> _What to do_
Please copy out the entries until you have copied the line that contains "Folding the sequences", beginning with the first line.

(Data extracted from a collection)
========================================

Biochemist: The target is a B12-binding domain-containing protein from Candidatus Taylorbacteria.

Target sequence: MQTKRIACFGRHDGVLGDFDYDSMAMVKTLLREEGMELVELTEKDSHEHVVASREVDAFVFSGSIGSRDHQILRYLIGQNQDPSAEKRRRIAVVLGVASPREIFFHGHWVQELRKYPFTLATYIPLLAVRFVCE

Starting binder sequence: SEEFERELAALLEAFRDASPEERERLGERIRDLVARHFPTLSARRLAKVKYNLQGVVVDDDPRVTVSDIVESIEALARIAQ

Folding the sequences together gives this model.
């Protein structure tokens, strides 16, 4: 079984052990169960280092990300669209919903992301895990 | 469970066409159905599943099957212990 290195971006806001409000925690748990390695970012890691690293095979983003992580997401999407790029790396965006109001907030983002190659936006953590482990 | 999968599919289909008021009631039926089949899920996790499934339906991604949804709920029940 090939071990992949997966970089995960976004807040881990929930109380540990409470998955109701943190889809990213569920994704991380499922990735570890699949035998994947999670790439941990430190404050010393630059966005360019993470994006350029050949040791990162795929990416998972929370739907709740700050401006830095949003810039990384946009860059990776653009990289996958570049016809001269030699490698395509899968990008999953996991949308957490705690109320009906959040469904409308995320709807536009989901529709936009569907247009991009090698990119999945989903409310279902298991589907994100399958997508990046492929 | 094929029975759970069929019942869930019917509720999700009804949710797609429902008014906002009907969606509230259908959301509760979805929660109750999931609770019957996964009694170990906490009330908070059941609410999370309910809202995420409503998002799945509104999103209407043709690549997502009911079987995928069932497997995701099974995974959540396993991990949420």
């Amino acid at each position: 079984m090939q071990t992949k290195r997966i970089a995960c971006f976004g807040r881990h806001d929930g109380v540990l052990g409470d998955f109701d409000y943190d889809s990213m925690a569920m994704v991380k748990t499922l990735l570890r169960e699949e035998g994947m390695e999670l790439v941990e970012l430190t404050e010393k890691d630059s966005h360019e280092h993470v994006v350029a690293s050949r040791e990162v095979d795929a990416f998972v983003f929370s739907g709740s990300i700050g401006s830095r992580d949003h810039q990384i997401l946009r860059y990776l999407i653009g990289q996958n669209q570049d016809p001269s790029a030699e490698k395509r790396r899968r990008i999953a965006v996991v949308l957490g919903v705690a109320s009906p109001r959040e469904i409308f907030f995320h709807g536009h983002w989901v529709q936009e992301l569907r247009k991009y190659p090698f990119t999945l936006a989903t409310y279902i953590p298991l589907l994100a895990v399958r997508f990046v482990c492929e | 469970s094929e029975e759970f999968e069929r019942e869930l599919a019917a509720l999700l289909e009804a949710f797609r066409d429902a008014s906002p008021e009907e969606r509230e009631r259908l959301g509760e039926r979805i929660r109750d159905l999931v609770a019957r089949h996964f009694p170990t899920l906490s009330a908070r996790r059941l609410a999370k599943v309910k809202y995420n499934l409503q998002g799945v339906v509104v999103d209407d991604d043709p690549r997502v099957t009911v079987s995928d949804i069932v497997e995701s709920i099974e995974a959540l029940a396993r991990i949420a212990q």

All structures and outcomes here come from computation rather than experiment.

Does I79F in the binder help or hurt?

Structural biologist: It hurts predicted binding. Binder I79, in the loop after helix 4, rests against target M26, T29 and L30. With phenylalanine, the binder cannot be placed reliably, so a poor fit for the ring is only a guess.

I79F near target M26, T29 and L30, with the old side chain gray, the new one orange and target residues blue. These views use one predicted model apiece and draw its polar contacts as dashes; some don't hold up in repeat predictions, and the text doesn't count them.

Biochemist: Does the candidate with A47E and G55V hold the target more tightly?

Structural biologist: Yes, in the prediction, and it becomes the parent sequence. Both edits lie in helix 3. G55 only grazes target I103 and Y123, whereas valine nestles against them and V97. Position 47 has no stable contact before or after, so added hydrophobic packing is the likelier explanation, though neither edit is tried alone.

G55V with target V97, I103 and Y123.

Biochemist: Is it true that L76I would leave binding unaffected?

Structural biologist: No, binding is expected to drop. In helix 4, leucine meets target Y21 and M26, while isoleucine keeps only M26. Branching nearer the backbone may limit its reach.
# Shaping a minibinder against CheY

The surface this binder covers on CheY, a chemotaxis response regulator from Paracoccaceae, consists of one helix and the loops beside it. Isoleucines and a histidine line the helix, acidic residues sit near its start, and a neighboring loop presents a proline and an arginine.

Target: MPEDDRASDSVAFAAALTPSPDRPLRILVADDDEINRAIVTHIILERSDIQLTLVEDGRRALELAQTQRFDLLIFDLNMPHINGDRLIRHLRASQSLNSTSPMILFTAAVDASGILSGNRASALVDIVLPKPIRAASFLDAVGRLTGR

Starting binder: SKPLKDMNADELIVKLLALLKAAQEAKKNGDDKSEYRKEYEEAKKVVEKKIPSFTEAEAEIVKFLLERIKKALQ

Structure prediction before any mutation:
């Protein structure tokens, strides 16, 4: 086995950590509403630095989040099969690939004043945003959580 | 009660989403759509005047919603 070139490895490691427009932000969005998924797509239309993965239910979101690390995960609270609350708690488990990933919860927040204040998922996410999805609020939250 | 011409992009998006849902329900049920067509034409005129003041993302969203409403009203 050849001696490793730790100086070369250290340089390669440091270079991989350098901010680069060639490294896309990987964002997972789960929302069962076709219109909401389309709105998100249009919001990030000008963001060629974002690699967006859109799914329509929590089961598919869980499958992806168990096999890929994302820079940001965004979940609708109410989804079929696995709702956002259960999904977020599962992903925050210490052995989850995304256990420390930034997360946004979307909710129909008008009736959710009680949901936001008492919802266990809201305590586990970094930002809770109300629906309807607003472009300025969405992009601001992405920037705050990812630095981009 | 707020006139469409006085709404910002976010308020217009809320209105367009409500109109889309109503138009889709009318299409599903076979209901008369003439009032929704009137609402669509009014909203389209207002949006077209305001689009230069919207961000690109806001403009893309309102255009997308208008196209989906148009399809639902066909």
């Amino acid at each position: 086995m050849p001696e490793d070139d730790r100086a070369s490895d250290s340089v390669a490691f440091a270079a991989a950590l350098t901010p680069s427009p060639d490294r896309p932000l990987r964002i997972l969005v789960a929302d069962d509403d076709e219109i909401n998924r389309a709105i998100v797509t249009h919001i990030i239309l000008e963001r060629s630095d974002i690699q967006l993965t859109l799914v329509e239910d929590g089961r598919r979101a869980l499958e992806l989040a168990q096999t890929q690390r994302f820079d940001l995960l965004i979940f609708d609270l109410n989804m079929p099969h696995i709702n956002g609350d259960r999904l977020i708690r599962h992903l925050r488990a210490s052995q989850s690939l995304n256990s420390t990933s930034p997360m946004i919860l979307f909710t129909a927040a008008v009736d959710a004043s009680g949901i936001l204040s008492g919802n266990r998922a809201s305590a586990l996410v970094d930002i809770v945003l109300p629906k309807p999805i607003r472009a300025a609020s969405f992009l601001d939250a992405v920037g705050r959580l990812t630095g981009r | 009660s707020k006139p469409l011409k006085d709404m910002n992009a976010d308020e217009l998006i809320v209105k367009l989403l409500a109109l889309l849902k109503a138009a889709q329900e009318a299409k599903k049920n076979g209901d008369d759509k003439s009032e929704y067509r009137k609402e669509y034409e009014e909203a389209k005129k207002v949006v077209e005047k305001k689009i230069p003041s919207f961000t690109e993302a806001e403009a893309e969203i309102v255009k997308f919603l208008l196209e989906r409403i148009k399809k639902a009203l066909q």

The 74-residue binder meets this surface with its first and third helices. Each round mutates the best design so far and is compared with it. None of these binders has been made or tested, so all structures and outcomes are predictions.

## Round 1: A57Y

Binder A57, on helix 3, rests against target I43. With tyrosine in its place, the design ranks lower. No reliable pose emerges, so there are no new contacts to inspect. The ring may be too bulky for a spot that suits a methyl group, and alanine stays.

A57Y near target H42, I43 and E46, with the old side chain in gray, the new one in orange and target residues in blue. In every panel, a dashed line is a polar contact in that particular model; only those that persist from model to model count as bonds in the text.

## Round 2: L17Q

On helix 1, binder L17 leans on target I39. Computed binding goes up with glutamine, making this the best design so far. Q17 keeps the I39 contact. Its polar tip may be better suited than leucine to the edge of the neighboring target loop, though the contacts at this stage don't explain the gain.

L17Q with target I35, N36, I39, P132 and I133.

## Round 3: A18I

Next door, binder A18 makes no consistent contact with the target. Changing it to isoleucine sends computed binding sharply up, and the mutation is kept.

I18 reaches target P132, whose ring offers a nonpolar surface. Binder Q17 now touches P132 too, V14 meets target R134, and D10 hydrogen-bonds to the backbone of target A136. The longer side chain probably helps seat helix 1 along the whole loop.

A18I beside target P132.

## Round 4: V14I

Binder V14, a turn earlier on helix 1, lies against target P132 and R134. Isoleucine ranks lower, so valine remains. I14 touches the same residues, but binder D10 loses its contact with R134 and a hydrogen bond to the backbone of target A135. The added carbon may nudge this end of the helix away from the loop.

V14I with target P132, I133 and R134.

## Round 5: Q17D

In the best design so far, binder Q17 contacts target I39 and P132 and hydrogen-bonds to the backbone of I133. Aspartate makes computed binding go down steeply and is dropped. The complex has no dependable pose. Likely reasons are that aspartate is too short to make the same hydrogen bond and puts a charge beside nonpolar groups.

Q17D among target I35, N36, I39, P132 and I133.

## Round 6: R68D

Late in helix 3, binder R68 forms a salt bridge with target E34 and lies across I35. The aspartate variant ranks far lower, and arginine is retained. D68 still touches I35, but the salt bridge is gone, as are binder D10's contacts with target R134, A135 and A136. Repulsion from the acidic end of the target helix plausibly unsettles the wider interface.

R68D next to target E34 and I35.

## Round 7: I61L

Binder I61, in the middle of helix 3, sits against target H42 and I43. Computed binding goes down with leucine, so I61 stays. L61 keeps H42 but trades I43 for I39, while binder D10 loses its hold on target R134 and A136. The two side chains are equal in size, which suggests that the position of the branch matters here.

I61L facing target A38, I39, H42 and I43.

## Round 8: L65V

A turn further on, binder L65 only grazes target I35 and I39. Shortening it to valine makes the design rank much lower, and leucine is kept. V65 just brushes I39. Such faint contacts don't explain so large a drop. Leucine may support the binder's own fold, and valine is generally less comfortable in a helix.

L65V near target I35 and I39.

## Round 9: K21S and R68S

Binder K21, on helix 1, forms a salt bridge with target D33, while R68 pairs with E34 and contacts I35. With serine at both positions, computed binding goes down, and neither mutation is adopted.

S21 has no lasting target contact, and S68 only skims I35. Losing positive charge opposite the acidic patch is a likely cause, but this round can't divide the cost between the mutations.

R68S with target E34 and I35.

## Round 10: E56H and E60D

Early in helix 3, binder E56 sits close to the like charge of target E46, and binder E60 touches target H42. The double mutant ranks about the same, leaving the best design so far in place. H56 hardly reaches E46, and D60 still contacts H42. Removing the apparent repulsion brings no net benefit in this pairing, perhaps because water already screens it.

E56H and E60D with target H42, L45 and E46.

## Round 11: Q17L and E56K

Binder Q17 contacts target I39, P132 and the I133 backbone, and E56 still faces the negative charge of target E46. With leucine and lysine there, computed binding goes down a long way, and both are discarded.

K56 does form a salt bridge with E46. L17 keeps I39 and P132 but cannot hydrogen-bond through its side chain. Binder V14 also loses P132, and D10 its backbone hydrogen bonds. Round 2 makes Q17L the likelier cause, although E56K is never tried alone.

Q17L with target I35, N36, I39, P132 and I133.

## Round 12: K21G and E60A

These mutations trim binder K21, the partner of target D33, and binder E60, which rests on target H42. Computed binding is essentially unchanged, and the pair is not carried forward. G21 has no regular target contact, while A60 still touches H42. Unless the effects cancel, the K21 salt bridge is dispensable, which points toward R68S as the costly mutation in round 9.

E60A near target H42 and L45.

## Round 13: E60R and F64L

========================================

> _Answer to the exercise_
Biochemist: The target is a B12-binding domain-containing protein from Candidatus Taylorbacteria.

Target sequence: MQTKRIACFGRHDGVLGDFDYDSMAMVKTLLREEGMELVELTEKDSHEHVVASREVDAFVFSGSIGSRDHQILRYLIGQNQDPSAEKRRRIAVVLGVASPREIFFHGHWVQELRKYPFTLATYIPLLAVRFVCE

Starting binder sequence: SEEFERELAALLEAFRDASPEERERLGERIRDLVARHFPTLSARRLAKVKYNLQGVVVDDDPRVTVSDIVESIEALARIAQ

Folding the sequences together gives this model.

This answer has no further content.